С «начальством» вопрос был согласован так, что меня задержали, а Гюзель привезли с эскортом милиционеров, вызвали даже врача из районной поликлиники — старую еврейку, напугавшуюся больше, чем Гюзель, — чтобы засвидетельствовать, что Гюзель здорова. И хотя у Гюзель были повышенная температура, она засвидетельствовала ее здоровье — а нужно было бы, так засвидетельствовала бы и опасную болезнь. Еще раз повторив нам обоим то же самое, Досужев отпустил нас — вернувшись домой, я заметил, что в квартире никого нет. КГБ решил одним ударом убить двух зайцев: начать дело о высылке из Москвы и одновременно поставить микрофон, для этого под разными предлогами удалили всех соседей и проникли к нам в комнату. Я поднимался в квартиру над нами, из которой устанавливали микрофон, жалуясь, что нам мешают стуки, но в комнату хозяйка меня не пустила. Каждый год в «день чекиста» сверху доносилась музыка и топот ног — отмечали свой праздник.

21 августа судили Толю Марченко — по обвинению в «нарушении паспортного режима», он получил год, максимальный срок по этой статье, в лагере ему добавили еще два за «распространение измышлений, порочащих советский строй».

«Паспортный режим» — статья бытовая, и потому суд был открытым, ползала занимали гебисты — старики (пенсионеры) и молодые (стажеры), многих из них я видел потом на других судах. Две интеллигентного вида женщины, народные заседатели, сидели по обе стороны от судьи с несчастными лицами: подоплека дела была достаточно ясна, но им, «советским людям», ничего не оставалось, как подписать заранее заготовленный приговор. Меня удивило, что нет ни одного иностранного корреспондента, но во время перерыва кто-то подошел ко мне и сказал: «Ты уже слышал? Наши вошли в Чехословакию».
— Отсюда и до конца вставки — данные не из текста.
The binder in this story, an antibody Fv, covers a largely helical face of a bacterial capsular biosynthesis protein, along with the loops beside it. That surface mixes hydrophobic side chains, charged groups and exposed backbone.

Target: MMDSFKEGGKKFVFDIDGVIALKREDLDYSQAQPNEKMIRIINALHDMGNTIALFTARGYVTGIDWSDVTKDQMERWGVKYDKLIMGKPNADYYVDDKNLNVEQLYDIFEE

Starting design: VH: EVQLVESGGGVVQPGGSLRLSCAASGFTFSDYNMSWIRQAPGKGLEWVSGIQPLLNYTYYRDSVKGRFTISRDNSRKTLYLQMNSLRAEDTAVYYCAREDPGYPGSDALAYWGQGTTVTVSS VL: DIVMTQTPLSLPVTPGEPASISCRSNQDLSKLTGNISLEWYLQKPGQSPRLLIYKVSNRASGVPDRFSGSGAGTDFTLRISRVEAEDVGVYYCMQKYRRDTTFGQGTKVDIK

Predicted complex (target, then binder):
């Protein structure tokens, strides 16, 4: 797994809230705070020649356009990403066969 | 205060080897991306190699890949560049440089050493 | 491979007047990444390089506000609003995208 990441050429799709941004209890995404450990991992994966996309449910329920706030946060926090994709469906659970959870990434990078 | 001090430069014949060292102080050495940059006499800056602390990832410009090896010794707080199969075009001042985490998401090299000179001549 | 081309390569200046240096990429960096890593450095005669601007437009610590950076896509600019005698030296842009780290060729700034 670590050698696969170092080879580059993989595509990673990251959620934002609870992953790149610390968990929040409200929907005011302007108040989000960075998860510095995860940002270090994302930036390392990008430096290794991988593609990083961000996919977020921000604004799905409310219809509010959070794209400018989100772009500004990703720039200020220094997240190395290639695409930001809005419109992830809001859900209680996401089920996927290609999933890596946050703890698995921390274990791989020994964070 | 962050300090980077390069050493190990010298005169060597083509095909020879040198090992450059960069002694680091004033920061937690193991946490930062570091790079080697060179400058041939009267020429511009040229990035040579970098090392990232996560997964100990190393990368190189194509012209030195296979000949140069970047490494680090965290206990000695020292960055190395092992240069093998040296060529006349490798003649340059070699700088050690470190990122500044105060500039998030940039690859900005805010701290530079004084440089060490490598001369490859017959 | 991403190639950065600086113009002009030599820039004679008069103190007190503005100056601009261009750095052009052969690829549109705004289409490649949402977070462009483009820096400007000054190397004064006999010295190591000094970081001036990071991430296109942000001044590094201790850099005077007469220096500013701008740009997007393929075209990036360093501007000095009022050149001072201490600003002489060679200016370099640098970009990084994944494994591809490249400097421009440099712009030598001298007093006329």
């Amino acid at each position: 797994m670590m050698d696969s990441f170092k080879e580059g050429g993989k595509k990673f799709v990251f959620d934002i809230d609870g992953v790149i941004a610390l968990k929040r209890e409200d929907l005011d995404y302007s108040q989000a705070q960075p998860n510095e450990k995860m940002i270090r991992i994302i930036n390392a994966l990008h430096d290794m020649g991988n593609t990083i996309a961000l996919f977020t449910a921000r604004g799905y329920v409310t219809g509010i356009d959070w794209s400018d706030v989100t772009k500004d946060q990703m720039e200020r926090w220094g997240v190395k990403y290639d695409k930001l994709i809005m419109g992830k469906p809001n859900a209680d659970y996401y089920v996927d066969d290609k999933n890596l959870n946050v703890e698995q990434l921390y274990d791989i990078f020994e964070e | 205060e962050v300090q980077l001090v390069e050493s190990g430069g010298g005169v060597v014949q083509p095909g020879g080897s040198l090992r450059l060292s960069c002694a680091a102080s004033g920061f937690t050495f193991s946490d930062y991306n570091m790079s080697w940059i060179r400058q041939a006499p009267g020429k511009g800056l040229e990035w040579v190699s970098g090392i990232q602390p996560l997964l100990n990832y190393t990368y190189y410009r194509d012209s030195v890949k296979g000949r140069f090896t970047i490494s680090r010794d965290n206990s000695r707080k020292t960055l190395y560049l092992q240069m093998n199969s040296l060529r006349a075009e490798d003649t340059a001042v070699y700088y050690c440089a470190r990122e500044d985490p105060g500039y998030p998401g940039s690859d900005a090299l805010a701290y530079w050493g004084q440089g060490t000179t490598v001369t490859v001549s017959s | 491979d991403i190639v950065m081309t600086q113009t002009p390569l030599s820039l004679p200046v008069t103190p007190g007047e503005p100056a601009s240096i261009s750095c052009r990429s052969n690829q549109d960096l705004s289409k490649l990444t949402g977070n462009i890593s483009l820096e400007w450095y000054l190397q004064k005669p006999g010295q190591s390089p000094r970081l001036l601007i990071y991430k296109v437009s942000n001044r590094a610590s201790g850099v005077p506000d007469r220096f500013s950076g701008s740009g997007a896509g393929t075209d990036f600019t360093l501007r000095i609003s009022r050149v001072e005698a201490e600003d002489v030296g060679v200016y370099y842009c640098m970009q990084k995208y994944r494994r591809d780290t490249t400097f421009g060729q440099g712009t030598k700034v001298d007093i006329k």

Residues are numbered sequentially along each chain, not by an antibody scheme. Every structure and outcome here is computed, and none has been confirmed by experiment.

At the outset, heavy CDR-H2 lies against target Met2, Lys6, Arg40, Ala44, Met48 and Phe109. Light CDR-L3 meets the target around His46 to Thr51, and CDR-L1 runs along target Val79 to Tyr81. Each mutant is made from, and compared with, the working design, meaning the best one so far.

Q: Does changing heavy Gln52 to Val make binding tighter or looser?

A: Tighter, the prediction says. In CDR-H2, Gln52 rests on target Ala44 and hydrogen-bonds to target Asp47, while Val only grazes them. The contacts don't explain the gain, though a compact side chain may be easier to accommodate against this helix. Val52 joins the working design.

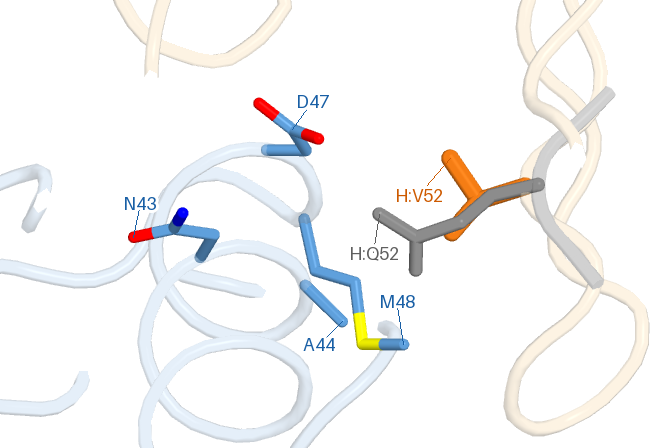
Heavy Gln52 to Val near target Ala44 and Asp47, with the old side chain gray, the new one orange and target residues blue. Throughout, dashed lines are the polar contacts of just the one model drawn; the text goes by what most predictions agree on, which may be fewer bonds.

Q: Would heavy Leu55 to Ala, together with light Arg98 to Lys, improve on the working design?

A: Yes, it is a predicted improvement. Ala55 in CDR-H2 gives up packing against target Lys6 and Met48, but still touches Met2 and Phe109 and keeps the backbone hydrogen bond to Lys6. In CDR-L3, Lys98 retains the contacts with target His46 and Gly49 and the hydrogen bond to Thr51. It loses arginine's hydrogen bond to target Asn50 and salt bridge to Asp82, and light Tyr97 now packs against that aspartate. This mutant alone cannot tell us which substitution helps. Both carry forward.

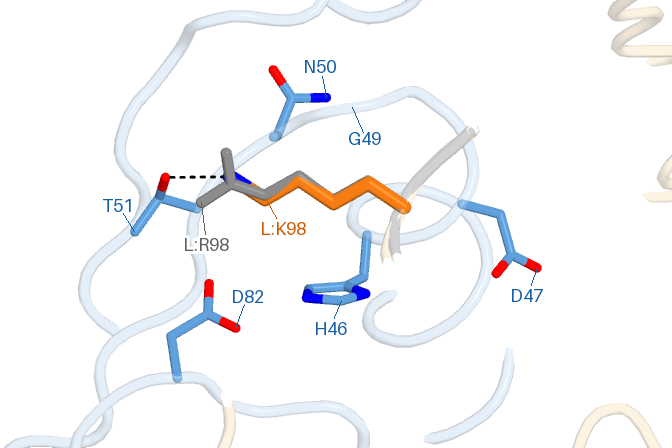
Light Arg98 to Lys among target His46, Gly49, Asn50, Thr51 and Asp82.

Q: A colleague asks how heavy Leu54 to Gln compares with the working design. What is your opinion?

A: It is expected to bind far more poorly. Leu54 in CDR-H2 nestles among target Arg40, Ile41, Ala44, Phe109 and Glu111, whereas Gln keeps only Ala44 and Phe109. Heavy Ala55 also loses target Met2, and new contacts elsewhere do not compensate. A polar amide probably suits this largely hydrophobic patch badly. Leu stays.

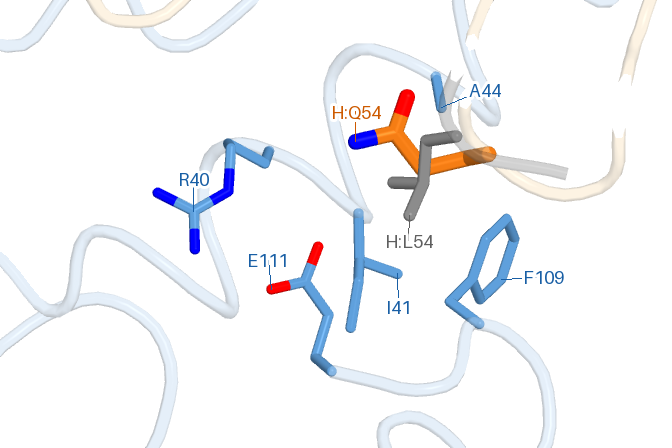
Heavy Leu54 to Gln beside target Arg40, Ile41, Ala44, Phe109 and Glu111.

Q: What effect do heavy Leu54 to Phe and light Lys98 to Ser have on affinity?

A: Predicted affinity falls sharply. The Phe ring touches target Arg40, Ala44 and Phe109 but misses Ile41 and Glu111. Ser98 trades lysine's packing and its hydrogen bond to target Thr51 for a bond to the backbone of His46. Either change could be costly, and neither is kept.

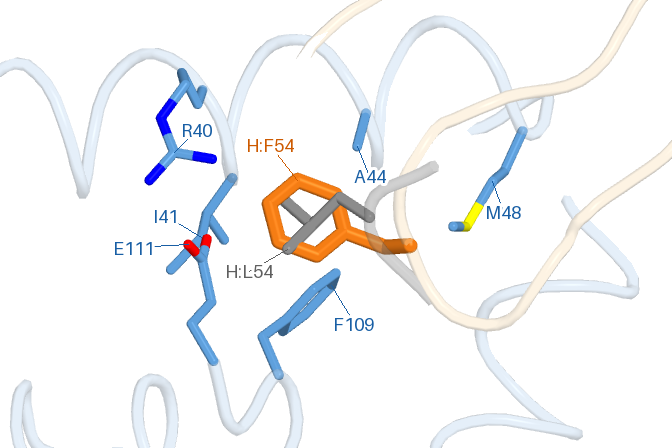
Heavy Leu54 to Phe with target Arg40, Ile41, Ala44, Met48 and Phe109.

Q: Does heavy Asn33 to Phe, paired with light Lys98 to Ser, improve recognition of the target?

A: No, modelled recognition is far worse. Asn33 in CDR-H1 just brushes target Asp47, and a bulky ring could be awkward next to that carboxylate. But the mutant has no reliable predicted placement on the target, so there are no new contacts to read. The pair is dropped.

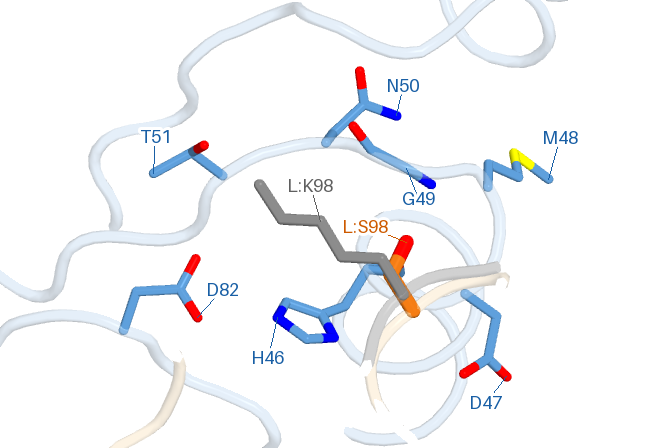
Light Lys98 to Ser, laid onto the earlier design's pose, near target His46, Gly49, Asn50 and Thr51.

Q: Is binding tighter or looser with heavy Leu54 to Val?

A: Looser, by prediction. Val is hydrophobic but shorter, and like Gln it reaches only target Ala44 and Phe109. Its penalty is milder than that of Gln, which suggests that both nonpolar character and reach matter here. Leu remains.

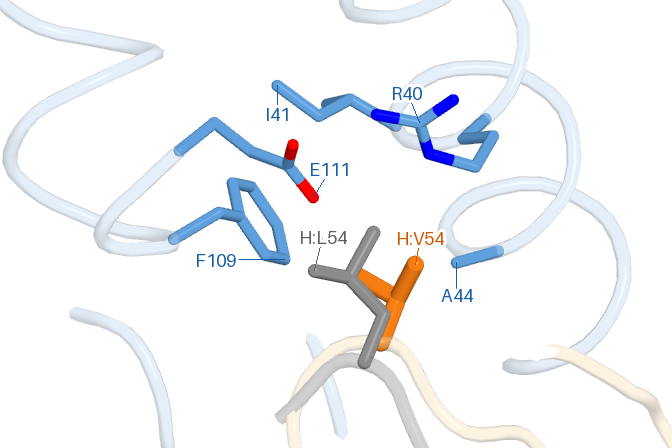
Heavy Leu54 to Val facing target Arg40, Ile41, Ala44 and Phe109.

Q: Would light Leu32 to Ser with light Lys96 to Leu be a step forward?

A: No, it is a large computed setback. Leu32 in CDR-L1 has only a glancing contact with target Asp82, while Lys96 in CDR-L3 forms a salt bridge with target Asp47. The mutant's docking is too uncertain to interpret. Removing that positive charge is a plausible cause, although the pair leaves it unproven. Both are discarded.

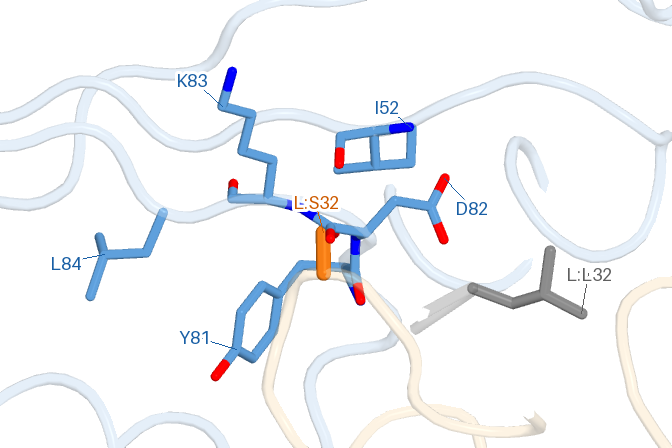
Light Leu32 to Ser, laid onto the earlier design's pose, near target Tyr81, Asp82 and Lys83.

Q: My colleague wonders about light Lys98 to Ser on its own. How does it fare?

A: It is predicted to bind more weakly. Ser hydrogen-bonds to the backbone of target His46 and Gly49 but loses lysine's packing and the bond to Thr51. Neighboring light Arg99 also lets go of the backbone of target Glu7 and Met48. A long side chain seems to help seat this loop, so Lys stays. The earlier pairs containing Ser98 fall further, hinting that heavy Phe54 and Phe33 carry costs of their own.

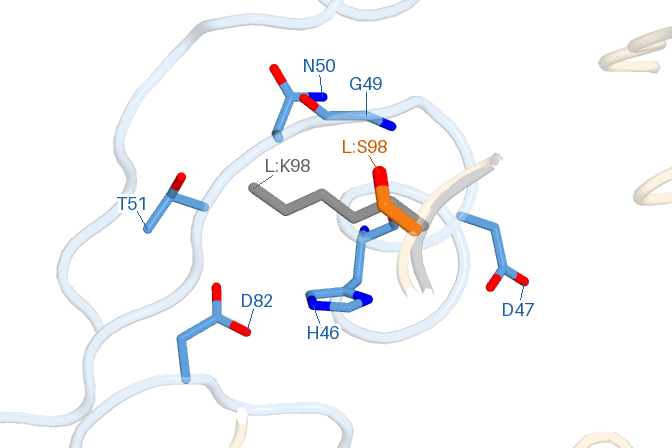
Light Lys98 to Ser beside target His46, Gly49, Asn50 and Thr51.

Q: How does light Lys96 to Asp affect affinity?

Едва закончился суд, судьи и гебисты заторопились — по всей стране начались собрания с одобрением ввода войск. Не могу сказать, однако, что одобрение было единодушным — имею в виду не диссидентов, а тех, кого на Западе принято называть «человек с улицы». Безусловно, можно было услышать «Мы им покажем!», «Фашистам продаться захотели!», «Мы не живем и им, гадам, жить не дадим!», «Не мы вошли б, так немцы!» — все это шло сверху, но легко принималось внизу. Один рабочий так объяснил мне: «Что это за власть, если она меня, работягу, боится, — это я должен бояться власти!» Но не назову все-таки это общим мнением народа — мне пришлось встречать людей, совсем разных, которые восприняли введение войск как трагедию. Позднее я познакомился с ортодоксальной партийной дамой и был удивлен, узнав, что она плакала 21 августа. В лагере у нас был спор между двумя рабочими. «Мы их от немцев спасли, что ж они от нас теперь отказаться хотели!» — говорил один.

«Если ты тонущую девушку спас — ты что ж, получишь, что ли, право всю жизнь ебать ее!» — отвечал второй, и поскольку первый сидел как раз за изнасилование, возразить ему было нечего.